• PROVIDED ENTRIES:

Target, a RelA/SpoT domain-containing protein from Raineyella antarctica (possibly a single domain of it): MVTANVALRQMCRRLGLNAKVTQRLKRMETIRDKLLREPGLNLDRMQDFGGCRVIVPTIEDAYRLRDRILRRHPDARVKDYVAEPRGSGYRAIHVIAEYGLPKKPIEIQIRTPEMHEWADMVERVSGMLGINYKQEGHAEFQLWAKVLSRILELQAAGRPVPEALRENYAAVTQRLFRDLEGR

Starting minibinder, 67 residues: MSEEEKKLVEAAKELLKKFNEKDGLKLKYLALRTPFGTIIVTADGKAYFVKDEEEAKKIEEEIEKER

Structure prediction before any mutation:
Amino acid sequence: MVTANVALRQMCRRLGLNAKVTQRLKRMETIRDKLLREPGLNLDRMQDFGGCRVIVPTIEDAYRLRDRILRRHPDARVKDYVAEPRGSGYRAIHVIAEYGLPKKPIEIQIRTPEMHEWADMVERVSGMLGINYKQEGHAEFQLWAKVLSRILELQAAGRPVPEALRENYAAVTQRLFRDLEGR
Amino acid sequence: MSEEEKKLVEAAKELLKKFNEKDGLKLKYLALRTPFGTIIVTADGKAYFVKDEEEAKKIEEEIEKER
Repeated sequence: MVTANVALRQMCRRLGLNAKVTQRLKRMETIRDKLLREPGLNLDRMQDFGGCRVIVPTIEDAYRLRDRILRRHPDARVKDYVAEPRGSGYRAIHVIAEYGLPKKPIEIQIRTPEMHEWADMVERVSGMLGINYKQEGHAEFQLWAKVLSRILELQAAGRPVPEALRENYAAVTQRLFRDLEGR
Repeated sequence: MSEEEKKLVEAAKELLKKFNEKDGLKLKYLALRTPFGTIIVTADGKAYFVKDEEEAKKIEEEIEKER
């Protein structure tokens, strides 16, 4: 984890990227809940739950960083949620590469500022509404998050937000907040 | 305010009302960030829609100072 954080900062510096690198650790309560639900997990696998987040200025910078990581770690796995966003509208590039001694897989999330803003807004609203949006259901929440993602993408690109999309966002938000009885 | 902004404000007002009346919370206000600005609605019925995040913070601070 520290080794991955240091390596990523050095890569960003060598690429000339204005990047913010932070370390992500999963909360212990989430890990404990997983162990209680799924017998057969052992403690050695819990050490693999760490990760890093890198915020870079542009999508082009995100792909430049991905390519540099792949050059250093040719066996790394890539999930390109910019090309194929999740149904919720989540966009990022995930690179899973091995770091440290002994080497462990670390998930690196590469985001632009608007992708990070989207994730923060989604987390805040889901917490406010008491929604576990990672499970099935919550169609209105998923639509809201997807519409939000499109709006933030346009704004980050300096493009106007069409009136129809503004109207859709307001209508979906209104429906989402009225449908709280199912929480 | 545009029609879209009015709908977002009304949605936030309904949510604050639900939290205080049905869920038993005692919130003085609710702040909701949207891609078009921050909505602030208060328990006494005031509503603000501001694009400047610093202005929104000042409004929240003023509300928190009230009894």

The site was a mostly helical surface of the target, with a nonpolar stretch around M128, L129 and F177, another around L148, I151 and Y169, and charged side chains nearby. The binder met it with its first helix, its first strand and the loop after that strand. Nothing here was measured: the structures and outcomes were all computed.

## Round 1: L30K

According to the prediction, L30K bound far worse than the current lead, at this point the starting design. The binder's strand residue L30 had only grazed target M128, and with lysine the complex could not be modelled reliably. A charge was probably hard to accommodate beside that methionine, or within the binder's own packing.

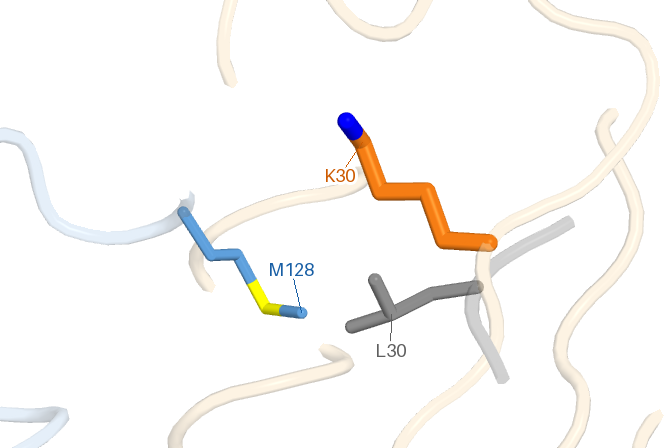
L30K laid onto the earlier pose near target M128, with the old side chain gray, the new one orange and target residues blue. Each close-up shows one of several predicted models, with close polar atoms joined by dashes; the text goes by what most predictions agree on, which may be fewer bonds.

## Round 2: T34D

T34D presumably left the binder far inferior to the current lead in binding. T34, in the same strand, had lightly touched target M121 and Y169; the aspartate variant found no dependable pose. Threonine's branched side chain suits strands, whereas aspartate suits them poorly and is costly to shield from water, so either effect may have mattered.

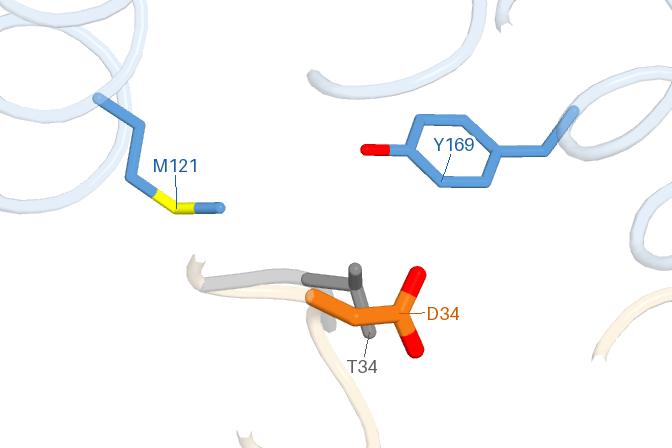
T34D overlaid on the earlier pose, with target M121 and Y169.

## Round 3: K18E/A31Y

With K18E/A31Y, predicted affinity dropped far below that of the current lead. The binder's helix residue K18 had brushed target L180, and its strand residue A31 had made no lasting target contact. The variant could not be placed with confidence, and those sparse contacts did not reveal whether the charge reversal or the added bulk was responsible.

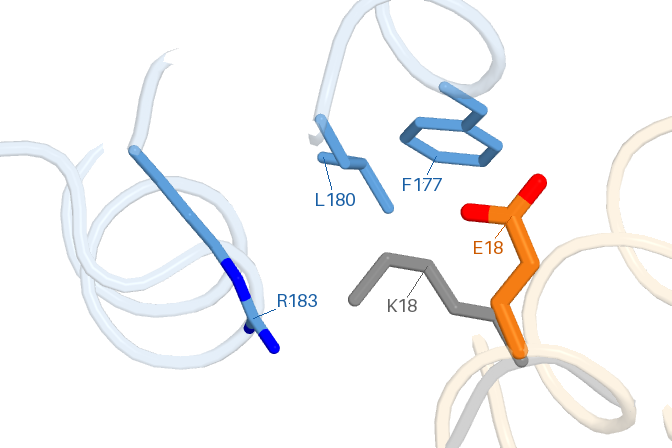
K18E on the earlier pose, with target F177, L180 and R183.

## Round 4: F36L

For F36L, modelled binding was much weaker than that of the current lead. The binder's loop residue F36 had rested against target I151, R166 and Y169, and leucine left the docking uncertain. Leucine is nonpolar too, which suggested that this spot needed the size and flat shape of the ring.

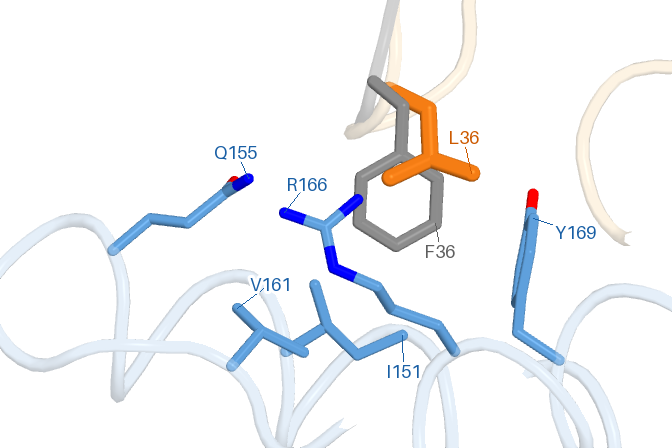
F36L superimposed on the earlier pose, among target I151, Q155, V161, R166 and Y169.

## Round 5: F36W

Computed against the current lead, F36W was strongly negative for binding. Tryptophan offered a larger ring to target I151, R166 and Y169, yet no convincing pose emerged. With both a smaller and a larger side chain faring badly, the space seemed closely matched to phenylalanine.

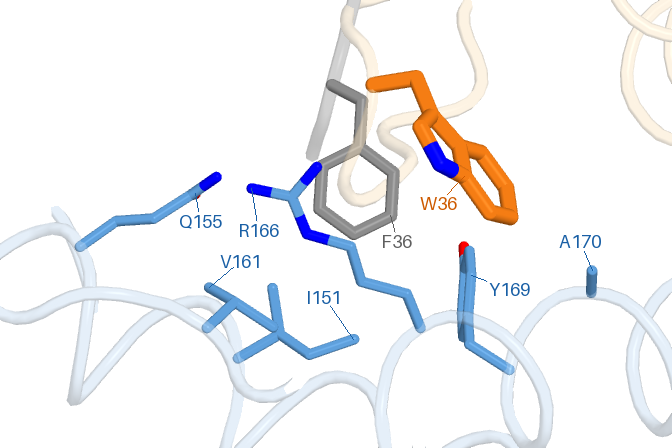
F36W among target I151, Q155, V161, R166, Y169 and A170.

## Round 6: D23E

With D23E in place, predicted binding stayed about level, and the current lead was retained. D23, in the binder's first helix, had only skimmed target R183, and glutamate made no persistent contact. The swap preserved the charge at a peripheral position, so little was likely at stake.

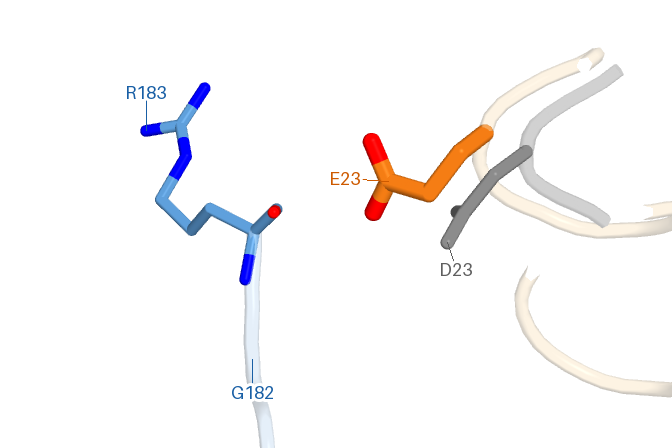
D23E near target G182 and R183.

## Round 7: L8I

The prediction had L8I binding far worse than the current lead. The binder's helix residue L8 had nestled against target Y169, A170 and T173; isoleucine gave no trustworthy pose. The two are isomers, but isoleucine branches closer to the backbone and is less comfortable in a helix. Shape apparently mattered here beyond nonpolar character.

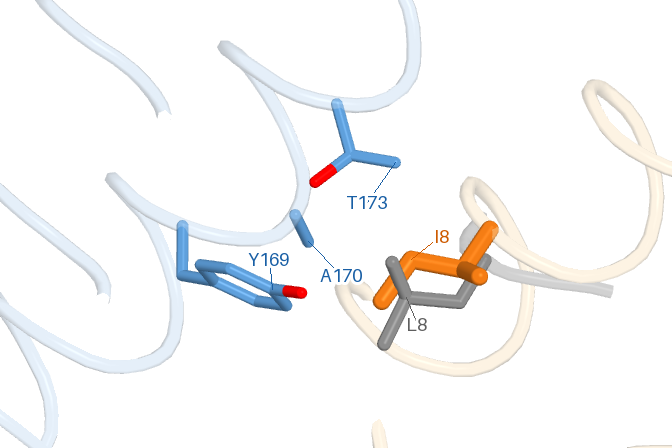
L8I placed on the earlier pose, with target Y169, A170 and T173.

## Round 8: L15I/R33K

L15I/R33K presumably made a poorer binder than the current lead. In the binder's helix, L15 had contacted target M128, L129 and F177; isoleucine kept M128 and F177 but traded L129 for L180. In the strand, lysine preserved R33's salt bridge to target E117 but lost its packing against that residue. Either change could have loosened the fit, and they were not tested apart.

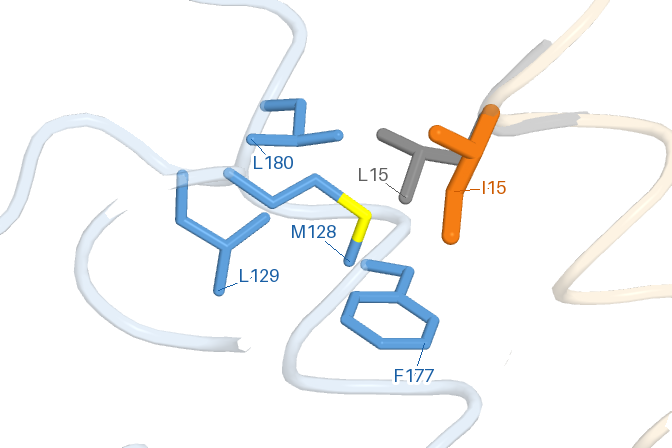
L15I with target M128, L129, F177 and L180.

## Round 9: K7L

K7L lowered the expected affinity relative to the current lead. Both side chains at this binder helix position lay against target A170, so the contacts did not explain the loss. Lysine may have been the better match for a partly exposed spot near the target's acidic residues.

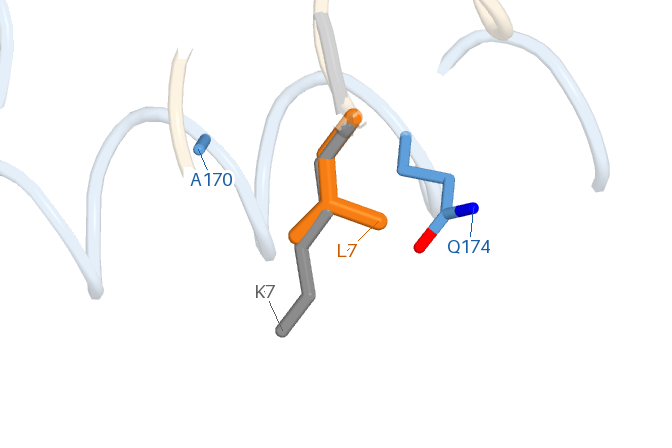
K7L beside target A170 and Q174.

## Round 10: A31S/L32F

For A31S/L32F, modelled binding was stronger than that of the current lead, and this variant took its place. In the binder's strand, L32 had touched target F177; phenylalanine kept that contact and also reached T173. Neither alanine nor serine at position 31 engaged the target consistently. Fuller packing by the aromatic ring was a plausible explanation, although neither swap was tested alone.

• ACTIVITY:
From the records above, transcribe without alteration every line from the one with "K18E on the" to the one with "## Round 4: F36L", inclusive.

• SOLUTION TO THE EXERCISE:
K18E on the earlier pose, with target F177, L180 and R183.

## Round 4: F36L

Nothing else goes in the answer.